"""

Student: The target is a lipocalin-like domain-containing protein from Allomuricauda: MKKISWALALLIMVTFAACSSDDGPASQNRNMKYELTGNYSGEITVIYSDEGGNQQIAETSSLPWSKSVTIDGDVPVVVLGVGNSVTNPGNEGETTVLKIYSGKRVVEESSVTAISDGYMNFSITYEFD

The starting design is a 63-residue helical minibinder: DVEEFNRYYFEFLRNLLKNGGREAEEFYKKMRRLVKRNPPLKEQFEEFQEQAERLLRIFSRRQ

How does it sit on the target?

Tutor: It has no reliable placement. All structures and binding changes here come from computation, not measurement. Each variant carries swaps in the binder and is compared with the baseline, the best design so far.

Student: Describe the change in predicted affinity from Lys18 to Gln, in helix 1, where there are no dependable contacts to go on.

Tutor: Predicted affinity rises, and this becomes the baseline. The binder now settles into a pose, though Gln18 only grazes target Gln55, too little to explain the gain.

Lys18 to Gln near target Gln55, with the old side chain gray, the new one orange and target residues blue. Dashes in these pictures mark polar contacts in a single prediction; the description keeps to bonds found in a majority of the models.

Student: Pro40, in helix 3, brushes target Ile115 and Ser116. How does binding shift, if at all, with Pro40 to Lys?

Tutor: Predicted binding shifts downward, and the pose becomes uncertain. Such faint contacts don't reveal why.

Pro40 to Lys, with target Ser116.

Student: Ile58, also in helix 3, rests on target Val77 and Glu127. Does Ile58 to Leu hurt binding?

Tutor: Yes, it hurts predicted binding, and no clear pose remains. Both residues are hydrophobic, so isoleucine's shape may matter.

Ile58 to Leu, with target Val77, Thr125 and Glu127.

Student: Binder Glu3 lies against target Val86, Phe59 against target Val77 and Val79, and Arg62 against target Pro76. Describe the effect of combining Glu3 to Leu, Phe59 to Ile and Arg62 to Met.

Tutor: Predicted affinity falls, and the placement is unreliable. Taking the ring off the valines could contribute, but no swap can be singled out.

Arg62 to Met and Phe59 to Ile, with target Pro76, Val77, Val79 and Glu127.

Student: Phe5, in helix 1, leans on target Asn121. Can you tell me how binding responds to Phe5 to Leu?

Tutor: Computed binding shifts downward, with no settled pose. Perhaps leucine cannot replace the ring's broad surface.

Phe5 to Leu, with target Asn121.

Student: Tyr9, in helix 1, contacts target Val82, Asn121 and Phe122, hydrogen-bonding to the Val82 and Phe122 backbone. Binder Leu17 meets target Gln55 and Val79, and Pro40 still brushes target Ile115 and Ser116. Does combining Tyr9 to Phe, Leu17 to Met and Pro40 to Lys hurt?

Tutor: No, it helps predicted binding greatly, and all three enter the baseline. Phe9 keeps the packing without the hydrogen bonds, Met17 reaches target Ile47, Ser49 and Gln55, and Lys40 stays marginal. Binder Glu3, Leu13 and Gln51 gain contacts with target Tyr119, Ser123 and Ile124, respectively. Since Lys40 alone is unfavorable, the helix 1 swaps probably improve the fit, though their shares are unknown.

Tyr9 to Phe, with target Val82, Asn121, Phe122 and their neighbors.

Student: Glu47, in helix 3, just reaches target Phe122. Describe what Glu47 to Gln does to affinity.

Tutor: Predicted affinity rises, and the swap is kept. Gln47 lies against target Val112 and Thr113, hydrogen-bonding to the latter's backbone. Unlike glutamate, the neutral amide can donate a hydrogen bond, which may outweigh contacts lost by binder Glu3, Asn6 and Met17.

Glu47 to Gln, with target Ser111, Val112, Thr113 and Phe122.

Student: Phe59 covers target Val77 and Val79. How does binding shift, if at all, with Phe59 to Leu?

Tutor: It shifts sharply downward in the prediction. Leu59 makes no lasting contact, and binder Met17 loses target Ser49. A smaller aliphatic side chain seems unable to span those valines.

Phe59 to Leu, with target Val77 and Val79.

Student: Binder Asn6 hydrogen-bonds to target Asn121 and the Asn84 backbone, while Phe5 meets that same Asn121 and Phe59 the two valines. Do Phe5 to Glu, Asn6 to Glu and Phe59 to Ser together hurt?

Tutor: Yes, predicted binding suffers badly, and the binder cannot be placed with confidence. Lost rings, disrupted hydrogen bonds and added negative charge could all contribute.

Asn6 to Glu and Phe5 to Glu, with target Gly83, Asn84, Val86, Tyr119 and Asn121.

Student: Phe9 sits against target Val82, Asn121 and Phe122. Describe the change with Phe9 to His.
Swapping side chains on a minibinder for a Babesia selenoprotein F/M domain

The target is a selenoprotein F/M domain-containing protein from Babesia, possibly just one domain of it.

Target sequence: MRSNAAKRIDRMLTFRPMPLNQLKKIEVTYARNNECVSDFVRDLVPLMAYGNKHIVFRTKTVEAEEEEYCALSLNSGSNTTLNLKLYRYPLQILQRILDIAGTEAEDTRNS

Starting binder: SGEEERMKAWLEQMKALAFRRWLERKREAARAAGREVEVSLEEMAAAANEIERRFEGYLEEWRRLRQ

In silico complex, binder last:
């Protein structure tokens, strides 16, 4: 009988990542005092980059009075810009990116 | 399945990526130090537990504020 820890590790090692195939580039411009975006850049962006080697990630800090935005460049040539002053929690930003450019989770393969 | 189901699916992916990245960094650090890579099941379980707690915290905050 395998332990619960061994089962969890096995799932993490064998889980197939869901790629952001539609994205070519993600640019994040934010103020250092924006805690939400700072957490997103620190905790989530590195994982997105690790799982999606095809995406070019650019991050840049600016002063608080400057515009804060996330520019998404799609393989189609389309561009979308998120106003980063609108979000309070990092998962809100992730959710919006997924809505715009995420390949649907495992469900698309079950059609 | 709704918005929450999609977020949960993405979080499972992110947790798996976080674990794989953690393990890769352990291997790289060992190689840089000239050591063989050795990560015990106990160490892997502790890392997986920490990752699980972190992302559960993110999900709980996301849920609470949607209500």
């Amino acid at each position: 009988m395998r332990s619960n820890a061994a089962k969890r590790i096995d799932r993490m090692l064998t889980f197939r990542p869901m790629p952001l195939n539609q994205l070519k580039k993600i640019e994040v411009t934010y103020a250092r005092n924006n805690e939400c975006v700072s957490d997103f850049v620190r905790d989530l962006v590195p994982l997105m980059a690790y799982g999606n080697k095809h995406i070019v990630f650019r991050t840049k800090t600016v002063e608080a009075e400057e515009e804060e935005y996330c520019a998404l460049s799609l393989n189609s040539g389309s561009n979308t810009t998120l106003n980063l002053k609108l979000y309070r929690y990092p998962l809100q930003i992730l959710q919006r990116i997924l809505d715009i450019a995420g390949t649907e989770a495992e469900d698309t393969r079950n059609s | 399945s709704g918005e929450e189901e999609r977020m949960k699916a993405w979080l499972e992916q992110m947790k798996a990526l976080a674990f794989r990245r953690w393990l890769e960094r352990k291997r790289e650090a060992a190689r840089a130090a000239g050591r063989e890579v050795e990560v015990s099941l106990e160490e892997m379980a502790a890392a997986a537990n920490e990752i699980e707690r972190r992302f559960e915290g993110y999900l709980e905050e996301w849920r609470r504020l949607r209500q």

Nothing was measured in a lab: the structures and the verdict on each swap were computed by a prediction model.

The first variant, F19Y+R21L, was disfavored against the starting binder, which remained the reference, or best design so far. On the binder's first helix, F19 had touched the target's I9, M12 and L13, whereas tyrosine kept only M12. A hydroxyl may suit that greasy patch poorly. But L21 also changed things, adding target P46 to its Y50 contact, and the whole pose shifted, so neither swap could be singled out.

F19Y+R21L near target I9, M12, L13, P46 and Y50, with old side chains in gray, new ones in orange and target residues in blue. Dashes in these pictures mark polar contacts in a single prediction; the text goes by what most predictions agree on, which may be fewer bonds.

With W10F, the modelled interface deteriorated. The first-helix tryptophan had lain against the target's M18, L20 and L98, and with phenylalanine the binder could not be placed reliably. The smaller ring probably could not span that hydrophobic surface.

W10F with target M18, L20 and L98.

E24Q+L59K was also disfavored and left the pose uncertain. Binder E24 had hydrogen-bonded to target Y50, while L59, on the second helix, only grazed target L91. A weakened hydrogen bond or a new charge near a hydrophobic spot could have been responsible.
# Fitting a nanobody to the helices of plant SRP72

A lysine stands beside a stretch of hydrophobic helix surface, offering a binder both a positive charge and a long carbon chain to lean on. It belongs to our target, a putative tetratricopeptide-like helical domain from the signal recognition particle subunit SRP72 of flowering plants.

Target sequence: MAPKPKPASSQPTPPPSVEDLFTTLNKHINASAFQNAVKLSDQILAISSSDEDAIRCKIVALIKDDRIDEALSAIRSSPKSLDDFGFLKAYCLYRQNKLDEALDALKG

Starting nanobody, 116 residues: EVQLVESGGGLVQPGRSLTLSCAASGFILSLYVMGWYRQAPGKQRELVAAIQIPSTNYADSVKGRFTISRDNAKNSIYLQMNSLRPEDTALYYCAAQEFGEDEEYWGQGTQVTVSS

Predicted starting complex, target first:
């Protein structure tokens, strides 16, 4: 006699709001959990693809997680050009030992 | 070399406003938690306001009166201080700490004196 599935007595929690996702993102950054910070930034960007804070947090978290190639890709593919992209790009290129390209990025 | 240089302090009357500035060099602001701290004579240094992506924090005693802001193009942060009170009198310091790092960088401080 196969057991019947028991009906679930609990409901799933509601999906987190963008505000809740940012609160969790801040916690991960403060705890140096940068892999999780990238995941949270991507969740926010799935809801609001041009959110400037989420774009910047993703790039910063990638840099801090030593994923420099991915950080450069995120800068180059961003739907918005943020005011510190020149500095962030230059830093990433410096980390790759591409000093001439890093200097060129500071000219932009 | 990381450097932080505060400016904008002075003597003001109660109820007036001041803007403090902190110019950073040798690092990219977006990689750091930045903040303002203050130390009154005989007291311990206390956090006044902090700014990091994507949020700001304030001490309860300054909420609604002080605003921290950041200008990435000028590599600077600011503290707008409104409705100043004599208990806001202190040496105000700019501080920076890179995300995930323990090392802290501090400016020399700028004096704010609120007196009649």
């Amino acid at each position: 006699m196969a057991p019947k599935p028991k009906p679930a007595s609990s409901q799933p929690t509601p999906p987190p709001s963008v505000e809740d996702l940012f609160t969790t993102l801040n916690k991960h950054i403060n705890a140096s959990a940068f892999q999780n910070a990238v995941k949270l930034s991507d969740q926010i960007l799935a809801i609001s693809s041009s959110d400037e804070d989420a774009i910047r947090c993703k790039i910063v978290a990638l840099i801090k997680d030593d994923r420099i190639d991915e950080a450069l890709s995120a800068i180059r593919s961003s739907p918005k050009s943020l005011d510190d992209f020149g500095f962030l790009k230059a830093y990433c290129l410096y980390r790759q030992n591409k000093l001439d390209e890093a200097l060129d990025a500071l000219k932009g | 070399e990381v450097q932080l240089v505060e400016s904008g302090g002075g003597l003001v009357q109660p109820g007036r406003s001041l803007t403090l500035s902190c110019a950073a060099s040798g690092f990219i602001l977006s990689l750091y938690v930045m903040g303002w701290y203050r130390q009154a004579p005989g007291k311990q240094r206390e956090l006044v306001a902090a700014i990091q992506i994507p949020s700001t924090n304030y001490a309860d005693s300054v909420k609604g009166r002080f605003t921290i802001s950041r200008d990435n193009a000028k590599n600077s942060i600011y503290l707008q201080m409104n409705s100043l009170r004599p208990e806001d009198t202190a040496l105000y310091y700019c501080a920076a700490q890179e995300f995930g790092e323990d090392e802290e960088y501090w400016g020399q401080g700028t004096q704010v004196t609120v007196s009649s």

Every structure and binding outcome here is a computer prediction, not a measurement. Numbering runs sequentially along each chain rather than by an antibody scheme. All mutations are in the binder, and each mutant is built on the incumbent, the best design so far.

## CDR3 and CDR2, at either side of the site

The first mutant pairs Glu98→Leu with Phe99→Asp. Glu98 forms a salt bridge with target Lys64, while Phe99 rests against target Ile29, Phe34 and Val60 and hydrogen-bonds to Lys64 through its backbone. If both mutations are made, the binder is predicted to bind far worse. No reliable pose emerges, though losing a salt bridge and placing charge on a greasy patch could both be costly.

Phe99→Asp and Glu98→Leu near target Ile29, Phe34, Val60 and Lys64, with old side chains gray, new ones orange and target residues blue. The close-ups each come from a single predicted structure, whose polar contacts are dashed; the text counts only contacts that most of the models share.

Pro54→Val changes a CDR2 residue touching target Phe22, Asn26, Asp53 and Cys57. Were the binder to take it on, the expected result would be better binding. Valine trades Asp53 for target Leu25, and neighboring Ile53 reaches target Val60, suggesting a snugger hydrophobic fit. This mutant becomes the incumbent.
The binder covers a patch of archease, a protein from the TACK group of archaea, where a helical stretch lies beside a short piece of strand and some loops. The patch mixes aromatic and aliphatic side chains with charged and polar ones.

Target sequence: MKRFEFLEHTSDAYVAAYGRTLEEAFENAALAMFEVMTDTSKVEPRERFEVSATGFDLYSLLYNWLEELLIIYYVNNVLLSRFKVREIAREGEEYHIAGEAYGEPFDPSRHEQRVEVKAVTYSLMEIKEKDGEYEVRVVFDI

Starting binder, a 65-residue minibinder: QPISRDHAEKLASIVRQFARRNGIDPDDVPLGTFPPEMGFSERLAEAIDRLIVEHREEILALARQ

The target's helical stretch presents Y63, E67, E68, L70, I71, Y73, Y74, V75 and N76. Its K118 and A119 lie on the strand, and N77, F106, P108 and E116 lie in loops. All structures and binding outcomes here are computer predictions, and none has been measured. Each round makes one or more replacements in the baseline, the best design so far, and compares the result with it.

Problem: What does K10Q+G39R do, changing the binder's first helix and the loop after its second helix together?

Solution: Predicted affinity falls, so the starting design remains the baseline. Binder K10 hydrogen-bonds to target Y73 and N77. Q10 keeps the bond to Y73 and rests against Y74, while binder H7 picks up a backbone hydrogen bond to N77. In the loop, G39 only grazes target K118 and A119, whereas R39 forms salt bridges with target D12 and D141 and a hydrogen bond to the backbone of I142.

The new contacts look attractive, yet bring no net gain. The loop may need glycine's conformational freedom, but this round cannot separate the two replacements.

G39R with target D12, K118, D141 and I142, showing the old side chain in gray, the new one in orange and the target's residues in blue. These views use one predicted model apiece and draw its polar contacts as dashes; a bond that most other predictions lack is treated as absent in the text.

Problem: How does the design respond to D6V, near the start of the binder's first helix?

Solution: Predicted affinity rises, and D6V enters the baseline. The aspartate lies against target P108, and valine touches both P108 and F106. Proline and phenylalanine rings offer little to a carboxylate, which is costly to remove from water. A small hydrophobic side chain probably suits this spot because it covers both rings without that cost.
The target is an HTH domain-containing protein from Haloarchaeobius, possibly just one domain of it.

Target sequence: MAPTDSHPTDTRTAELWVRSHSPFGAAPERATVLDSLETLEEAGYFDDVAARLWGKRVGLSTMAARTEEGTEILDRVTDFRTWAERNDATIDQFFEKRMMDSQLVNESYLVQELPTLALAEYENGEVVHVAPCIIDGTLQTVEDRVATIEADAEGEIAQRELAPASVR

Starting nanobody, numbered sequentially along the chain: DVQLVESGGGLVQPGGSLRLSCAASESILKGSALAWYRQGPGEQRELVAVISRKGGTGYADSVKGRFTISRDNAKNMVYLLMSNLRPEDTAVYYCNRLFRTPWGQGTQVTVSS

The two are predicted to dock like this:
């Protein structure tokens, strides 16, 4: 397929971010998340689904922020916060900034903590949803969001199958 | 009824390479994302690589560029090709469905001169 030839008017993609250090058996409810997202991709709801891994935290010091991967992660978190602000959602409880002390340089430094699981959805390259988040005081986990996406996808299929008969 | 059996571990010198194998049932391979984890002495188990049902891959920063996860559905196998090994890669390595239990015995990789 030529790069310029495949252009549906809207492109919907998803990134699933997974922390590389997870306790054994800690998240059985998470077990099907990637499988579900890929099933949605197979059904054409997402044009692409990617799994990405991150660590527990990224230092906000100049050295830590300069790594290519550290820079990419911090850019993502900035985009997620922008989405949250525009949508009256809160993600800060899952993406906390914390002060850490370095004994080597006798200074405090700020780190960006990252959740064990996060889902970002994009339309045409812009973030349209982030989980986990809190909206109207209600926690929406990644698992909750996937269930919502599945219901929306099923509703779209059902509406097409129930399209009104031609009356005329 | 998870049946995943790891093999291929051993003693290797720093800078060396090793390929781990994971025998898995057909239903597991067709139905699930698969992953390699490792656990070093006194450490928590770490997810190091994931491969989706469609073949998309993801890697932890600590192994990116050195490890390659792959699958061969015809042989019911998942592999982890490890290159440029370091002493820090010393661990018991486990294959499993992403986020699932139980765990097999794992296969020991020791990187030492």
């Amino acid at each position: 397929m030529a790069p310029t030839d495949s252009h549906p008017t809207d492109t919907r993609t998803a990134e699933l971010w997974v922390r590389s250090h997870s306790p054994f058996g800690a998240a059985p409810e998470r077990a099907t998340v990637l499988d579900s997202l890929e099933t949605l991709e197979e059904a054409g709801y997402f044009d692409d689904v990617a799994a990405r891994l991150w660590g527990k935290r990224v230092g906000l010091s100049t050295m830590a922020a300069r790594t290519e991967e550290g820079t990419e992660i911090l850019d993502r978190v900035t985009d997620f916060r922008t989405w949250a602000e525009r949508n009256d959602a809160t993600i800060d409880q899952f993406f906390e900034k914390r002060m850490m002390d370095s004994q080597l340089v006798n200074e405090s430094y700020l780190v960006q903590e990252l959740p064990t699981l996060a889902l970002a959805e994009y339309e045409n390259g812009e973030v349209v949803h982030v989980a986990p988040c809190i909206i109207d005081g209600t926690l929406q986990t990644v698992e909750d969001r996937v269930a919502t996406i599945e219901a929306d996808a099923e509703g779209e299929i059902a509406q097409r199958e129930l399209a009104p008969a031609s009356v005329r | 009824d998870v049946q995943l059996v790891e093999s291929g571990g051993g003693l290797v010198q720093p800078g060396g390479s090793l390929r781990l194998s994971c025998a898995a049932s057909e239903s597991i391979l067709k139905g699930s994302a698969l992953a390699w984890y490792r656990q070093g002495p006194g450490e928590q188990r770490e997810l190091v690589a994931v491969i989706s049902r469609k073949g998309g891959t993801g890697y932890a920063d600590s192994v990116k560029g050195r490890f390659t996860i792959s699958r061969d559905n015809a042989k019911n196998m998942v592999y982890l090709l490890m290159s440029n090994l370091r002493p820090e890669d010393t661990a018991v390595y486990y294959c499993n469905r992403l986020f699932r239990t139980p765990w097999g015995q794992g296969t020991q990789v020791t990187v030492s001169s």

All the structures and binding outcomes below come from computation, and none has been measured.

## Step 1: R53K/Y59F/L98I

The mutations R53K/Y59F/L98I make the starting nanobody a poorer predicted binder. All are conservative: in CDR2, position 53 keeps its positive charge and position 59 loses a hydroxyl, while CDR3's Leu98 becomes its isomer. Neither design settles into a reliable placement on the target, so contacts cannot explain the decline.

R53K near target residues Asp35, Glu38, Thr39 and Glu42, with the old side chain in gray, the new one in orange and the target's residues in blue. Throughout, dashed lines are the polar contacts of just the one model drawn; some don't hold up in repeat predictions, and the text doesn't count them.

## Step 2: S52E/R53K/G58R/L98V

"""

## Task brief
Write out, unaltered, the lines from the opening of the listing through the line that includes "How does it sit on the target?".

## Result
Student: The target is a lipocalin-like domain-containing protein from Allomuricauda: MKKISWALALLIMVTFAACSSDDGPASQNRNMKYELTGNYSGEITVIYSDEGGNQQIAETSSLPWSKSVTIDGDVPVVVLGVGNSVTNPGNEGETTVLKIYSGKRVVEESSVTAISDGYMNFSITYEFD

The starting design is a 63-residue helical minibinder: DVEEFNRYYFEFLRNLLKNGGREAEEFYKKMRRLVKRNPPLKEQFEEFQEQAERLLRIFSRRQ

How does it sit on the target?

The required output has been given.